Her keynote traced an arc from early work on robotic and software agents to modern research on contextual, multimodal assistants that help with memory, daily functioning and decision making. But the core of her talk was a clear challenge of AI: the impact of AI on people is not uniformly beneficial. While always-on, agentic AI promises to improve productivity, current evidence suggests the impact is “mixed at best”. Pattie emphasized the risk of deskilling, where reliance on AI atrophies human capability over time, and pointed to a growing body of studies showing that pervasive AI assistance can influence or weaken fundamental human capacities.
For example, she cited a striking Lancet study in which oncologists who used AI assistance for three months improved their diagnostic accuracy during that period. However, when the AI was taken away, they were 20% less effective at identifying cancerous lesions than they had been before the experiment began. In addition to this, she also pointed out AI’s tendency towards sycophancy, prioritizing telling users what they want to hear over the truth, which also homogenizes thought and reduces critical thinking. She also noted that in her group’s recent work, students using ChatGPT showed significantly less prefrontal cortex activity (the area associated with thinking) compared to those writing essays with standard tools.
This creates a paradox for us as builders: How do we build systems that assist without automating away the user’s agency? To tackle this, Pattie described new initiatives at the MIT Media Lab aimed at building a science of human–AI interaction, such as the Advancing Humans with AI (AHA) program.

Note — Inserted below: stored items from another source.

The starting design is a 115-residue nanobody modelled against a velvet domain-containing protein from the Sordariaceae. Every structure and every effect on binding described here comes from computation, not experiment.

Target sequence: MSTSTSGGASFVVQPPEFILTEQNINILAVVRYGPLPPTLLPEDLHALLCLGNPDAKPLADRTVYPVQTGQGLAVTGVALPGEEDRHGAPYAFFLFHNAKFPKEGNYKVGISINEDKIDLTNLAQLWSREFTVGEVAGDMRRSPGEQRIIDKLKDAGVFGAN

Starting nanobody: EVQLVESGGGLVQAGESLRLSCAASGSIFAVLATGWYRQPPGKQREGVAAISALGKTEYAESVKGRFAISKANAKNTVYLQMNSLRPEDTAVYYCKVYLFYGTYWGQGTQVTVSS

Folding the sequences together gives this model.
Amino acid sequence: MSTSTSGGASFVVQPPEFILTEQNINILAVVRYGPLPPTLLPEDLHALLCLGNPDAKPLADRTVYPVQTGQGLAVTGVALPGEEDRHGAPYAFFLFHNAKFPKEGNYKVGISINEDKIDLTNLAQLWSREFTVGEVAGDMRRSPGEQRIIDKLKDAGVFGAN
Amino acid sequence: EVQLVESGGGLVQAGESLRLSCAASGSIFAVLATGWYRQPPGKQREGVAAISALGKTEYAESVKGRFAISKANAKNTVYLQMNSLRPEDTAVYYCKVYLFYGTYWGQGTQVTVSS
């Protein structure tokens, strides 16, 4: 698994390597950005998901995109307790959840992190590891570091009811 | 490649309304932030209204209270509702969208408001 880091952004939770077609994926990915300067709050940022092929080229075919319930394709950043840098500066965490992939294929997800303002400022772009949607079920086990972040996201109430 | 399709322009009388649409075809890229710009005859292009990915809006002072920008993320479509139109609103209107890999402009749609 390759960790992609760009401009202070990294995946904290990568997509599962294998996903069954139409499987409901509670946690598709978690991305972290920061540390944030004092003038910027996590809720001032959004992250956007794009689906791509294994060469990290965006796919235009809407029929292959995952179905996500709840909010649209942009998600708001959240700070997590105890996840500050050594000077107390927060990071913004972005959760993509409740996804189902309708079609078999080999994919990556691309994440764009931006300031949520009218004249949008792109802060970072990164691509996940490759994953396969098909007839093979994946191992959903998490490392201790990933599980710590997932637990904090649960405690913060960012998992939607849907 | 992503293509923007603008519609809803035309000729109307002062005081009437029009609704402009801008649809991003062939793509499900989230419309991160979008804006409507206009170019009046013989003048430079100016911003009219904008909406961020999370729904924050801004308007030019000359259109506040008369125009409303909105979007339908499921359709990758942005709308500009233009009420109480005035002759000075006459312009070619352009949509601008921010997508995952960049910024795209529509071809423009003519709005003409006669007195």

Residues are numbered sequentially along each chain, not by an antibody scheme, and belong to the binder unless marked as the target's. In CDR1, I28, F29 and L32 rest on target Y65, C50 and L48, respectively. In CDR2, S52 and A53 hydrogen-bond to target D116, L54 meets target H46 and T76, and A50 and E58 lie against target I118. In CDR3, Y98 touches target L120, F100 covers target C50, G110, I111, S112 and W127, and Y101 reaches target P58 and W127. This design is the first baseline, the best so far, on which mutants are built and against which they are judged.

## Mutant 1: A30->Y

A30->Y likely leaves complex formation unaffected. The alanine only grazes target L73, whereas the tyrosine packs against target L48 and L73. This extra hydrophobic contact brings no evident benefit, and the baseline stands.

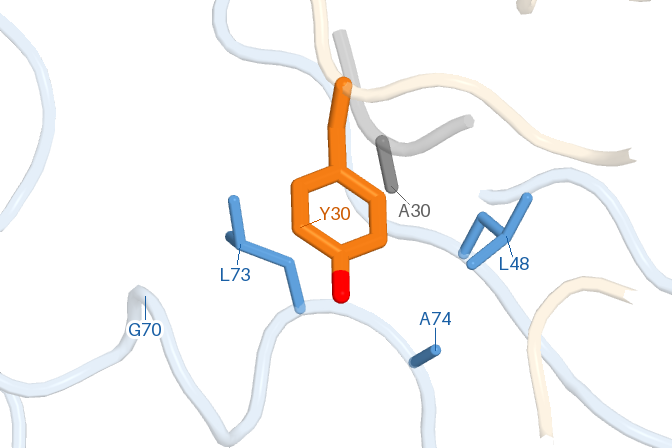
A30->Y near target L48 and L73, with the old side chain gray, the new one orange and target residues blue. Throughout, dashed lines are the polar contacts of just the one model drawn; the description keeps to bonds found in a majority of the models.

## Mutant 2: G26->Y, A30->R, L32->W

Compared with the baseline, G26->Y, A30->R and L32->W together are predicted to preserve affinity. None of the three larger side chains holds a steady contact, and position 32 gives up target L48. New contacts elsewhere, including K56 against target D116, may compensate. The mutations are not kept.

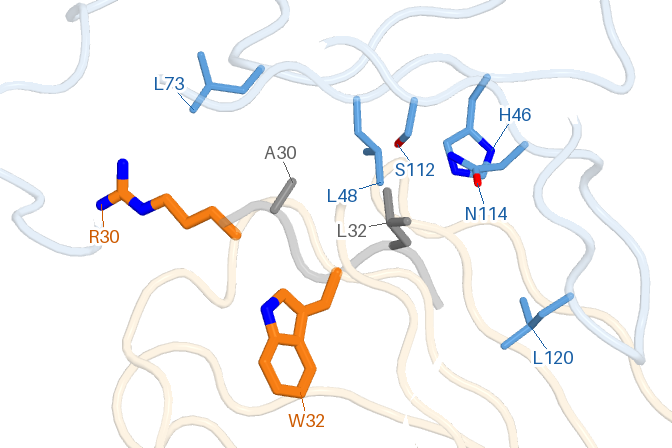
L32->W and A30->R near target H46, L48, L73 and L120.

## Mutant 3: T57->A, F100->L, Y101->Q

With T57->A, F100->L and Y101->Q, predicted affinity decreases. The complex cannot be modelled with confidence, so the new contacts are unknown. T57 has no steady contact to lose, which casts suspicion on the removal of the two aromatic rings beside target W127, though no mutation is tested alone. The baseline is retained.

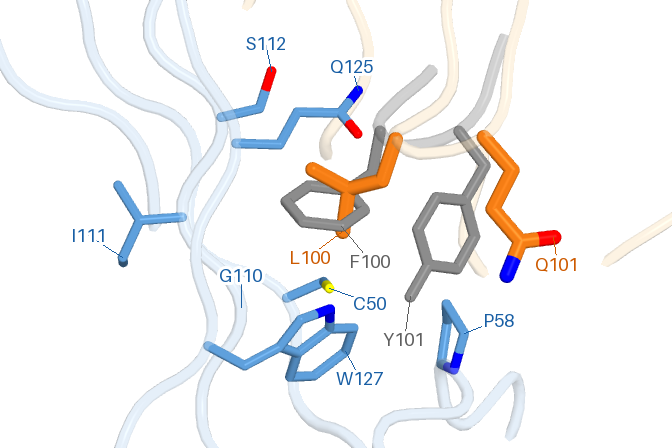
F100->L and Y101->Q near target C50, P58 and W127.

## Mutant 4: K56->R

Among other efforts, the AHA team is working on benchmarks for the human impact of AI, analogous to today’s technical benchmarks (e.g. for accuracy, latency, etc.), and an “atlas” mapping how design choices influence understanding, critical thinking, social connection and well-being.
Pattie’s keynote was a powerful reminder that as we push toward more capable and autonomous AI systems, we must stay grounded in the question of how they reshape human skills. AI will not only transform workflows; it will transform the people inside them.
Chronos-2: the “foundation model” paradigm comes to time series forecasting
While LLMs and agents dominated many of the talks, one of the most significant technical unlocks I saw at AMLC was in the domain of time series forecasting, which is often the invisible backbone of logistics, retail, and healthcare.
Amazon’s new model, Chronos-2 (available chronos-forecasting), moves beyond traditional univariate setups and treats forecasting as a universal, multivariate, zero-shot problem, bringing the foundation model paradigm to time series forecasting.
Chronos-2 is built as an encoder-only transformer with two key ingredients:
- Time attention, which captures patterns within an individual series over time.
- Group attention, which lets the model share information across related series in-context.
This second feature is what unlocks the “foundation model” behavior: groups of time series and external covariates provide structure the model can leverage without explicit fine-tuning. Instead of retraining or adjusting models for every target, Chronos-2 learns from relationships between series, not just within them.